No pictures go into the copy. Write out exactly the lines below from the one containing "## 1. L100->N and Y106->W" through the one containing "For L58->F and".

:::

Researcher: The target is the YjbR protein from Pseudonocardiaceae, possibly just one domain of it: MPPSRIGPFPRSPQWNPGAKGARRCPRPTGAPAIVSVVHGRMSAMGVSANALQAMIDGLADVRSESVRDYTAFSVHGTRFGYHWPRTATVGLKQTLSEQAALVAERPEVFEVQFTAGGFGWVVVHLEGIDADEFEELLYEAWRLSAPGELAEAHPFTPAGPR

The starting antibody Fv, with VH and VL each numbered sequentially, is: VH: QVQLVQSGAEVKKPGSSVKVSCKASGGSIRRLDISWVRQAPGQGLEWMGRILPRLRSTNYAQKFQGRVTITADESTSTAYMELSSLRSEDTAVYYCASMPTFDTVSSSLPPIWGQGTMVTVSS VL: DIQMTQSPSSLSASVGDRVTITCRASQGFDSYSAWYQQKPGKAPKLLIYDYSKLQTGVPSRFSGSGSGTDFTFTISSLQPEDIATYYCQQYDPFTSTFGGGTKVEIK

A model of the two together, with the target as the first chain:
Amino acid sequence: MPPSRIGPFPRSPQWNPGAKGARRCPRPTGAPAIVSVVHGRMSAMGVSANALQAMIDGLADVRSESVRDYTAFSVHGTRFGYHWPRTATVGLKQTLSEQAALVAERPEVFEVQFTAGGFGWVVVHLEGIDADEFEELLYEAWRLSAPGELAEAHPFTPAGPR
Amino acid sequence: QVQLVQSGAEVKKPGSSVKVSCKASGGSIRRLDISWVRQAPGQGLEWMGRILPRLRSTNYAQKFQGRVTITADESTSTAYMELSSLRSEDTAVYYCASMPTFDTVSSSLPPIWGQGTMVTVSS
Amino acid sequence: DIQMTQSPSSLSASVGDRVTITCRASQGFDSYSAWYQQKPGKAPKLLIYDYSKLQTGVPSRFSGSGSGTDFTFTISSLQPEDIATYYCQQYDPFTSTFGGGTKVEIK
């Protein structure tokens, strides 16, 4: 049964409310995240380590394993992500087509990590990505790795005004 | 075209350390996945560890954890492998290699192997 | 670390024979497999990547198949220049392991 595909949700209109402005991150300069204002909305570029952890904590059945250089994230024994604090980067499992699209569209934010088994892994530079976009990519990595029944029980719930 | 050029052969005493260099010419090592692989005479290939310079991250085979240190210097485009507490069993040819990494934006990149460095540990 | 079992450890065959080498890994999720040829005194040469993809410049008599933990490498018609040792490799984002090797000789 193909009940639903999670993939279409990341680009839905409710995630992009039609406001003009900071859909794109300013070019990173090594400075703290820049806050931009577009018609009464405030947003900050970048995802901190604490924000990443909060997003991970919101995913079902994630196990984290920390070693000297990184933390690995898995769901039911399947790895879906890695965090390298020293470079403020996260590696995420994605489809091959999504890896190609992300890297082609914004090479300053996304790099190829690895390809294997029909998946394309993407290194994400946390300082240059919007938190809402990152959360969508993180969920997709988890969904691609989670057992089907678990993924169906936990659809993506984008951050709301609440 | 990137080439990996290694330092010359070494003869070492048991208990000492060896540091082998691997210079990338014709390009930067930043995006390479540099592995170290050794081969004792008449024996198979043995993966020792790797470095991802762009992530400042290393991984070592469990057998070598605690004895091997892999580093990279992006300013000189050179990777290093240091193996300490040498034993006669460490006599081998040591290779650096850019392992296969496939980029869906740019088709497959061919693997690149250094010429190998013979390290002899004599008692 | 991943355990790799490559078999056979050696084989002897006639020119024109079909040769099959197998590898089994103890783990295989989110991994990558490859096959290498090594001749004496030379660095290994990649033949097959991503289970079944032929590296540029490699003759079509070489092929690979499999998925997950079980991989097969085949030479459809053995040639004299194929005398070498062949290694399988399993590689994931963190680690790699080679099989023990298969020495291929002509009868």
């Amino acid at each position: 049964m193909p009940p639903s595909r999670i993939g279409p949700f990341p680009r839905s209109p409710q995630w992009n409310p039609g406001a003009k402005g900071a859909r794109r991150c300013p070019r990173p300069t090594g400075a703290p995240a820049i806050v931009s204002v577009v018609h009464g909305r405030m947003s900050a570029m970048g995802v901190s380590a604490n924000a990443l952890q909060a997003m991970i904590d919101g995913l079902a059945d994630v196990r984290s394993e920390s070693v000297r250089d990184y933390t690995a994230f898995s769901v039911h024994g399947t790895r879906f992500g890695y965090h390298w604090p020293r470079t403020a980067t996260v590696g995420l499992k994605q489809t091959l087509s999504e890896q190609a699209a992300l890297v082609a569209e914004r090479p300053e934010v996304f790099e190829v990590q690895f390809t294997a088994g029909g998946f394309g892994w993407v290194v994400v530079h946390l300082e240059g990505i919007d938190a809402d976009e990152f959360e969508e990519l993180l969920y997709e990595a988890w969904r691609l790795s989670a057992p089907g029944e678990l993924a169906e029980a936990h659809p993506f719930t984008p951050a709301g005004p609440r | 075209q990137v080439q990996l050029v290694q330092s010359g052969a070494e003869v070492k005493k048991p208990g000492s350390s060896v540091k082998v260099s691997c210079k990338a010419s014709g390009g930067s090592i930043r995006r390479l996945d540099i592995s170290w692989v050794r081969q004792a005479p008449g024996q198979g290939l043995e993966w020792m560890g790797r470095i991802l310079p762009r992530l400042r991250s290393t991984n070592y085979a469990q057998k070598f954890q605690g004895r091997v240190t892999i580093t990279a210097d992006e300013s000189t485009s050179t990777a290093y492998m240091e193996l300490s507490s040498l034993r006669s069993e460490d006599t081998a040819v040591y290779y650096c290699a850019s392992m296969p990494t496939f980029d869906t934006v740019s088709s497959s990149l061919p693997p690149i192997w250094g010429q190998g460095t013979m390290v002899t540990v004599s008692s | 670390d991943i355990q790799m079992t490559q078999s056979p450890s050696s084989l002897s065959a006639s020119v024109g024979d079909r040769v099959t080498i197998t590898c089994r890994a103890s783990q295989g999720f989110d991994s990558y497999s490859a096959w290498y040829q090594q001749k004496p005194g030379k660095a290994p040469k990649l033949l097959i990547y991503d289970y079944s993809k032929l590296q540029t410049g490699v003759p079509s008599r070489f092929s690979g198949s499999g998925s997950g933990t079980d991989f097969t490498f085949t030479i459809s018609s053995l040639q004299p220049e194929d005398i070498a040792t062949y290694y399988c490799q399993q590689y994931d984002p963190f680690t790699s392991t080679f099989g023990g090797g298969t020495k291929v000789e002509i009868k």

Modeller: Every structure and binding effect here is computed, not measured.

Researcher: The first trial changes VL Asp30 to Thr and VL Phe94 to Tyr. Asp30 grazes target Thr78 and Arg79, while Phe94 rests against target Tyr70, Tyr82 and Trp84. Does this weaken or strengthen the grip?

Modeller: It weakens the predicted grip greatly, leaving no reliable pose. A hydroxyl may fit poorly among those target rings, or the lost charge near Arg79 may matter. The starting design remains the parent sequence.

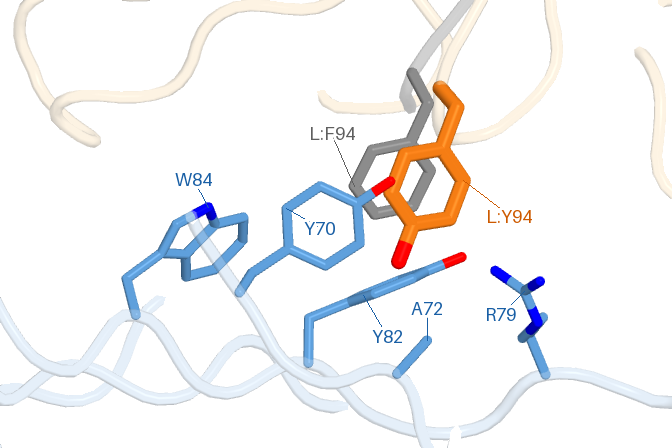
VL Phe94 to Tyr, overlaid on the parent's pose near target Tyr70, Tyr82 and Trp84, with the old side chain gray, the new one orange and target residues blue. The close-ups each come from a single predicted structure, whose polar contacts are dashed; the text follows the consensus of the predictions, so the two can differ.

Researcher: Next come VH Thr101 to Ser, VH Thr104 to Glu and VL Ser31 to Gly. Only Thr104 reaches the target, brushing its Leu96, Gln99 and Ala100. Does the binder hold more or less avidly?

:::

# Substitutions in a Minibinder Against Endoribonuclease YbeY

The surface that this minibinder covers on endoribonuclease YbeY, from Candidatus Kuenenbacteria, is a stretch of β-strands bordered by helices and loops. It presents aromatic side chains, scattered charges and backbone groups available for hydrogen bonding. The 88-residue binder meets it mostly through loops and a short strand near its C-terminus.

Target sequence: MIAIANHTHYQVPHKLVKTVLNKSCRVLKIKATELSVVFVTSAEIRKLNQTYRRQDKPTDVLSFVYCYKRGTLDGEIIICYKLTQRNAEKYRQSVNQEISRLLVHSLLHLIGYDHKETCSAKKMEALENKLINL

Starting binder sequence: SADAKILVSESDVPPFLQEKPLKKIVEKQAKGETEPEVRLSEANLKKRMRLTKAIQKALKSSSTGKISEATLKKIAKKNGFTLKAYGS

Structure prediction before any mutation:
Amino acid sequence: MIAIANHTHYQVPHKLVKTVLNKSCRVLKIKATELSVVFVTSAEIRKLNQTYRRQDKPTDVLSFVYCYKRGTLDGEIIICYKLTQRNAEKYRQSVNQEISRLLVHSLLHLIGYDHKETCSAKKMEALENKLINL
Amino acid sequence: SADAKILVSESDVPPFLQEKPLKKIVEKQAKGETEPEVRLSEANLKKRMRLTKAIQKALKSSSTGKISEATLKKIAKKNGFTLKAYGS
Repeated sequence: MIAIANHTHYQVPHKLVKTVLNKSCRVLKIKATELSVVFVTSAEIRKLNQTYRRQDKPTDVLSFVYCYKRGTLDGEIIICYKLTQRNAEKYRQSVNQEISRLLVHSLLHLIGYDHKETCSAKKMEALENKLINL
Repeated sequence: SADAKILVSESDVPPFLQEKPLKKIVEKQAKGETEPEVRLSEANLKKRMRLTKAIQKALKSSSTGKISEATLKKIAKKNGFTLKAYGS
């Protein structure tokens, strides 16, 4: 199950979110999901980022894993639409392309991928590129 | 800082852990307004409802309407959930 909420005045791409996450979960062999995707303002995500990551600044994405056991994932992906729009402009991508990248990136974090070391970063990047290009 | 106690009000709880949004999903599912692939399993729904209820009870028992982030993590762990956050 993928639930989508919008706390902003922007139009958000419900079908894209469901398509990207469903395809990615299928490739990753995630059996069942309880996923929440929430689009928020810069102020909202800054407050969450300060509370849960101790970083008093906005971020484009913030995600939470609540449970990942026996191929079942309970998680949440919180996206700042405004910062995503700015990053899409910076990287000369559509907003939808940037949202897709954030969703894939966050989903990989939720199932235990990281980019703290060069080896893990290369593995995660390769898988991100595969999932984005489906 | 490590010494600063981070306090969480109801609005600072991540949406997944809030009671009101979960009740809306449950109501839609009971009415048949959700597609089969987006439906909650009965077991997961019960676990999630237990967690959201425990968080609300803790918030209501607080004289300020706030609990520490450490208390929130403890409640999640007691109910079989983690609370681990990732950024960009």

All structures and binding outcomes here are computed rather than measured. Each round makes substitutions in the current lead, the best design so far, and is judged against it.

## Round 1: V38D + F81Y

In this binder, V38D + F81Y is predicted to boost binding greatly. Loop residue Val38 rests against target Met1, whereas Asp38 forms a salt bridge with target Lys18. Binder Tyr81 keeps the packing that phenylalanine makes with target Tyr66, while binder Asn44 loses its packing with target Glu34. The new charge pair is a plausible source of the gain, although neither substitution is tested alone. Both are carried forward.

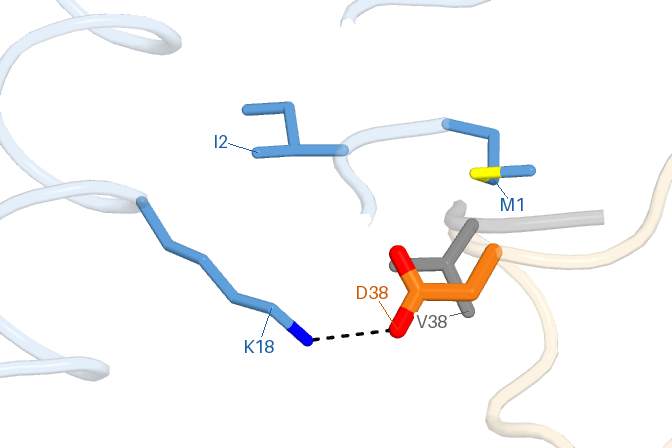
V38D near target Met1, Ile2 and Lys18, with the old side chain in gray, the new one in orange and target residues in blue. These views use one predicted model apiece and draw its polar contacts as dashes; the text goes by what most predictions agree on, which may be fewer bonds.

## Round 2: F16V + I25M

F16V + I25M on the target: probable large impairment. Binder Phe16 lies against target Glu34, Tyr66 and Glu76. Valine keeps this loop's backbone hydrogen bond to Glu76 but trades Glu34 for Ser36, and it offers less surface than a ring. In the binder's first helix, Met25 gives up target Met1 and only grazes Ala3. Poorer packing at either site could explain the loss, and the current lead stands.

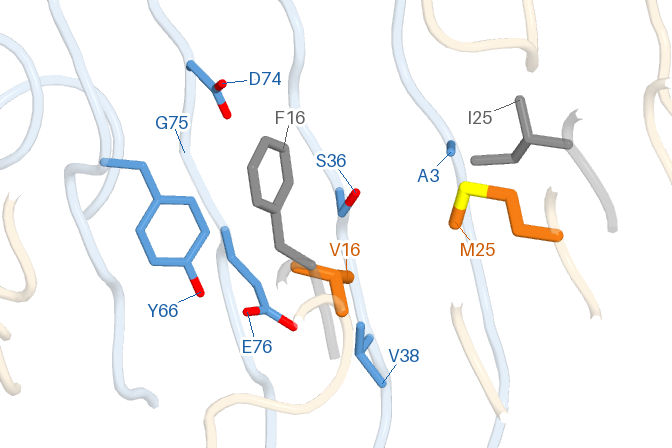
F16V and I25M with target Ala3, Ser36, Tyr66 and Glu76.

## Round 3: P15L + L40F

:::

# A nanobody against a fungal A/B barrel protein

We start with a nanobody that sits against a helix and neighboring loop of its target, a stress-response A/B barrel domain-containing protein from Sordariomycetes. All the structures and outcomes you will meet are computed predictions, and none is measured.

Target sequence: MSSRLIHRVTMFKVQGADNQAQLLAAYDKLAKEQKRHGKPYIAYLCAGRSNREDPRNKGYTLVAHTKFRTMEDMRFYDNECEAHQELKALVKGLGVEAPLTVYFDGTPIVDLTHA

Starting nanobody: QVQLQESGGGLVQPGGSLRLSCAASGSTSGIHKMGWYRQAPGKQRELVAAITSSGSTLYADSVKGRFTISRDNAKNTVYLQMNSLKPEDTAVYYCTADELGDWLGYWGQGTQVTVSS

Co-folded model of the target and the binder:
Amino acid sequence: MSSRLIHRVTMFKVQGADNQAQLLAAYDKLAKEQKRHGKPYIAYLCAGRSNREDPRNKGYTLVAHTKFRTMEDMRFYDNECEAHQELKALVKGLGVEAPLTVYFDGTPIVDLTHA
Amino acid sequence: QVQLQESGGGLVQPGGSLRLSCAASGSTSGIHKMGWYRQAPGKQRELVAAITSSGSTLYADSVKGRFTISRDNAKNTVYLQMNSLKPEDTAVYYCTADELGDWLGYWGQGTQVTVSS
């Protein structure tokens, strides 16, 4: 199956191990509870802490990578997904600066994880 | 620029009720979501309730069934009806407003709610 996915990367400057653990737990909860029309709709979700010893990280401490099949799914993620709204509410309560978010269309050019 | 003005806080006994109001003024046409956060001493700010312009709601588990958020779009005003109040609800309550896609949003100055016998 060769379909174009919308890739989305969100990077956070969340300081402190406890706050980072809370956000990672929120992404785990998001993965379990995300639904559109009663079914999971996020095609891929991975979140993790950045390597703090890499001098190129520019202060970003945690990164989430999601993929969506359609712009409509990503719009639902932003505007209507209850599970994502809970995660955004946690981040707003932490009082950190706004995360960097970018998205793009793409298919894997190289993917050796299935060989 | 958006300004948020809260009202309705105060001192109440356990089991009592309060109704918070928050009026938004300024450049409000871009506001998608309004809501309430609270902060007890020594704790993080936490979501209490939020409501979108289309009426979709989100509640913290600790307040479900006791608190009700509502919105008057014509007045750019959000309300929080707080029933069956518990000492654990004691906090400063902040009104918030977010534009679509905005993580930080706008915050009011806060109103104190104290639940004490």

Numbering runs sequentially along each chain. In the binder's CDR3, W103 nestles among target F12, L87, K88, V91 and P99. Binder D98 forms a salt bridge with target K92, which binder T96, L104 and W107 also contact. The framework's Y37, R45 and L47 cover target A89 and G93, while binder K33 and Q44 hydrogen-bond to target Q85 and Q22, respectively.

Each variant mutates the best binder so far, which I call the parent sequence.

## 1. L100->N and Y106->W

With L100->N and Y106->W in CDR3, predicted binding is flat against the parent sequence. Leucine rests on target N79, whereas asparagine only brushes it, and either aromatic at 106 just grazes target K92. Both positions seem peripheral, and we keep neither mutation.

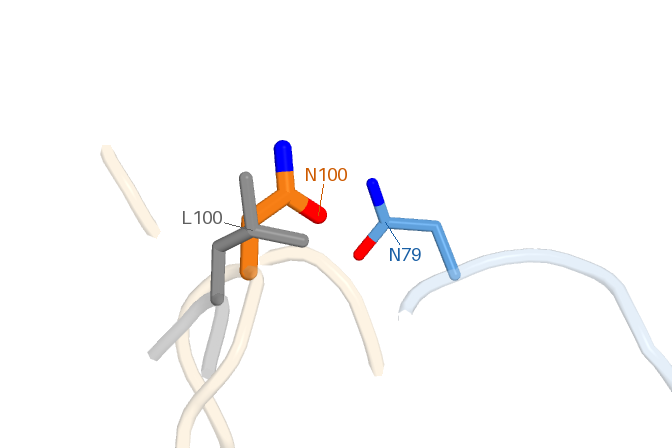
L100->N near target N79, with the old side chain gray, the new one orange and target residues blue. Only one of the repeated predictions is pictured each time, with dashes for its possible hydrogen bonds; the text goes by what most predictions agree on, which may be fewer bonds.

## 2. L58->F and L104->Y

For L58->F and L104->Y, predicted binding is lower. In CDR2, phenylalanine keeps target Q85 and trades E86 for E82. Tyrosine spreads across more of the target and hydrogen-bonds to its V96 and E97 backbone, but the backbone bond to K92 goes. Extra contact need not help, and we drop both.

:::

• _Solved exercise_
## 1. L100->N and Y106->W

With L100->N and Y106->W in CDR3, predicted binding is flat against the parent sequence. Leucine rests on target N79, whereas asparagine only brushes it, and either aromatic at 106 just grazes target K92. Both positions seem peripheral, and we keep neither mutation.

L100->N near target N79, with the old side chain gray, the new one orange and target residues blue. Only one of the repeated predictions is pictured each time, with dashes for its possible hydrogen bonds; the text goes by what most predictions agree on, which may be fewer bonds.

## 2. L58->F and L104->Y

For L58->F and L104->Y, predicted binding is lower. In CDR2, phenylalanine keeps target Q85 and trades E86 for E82. Tyrosine spreads across more of the target and hydrogen-bonds to its V96 and E97 backbone, but the backbone bond to K92 goes. Extra contact need not help, and we drop both.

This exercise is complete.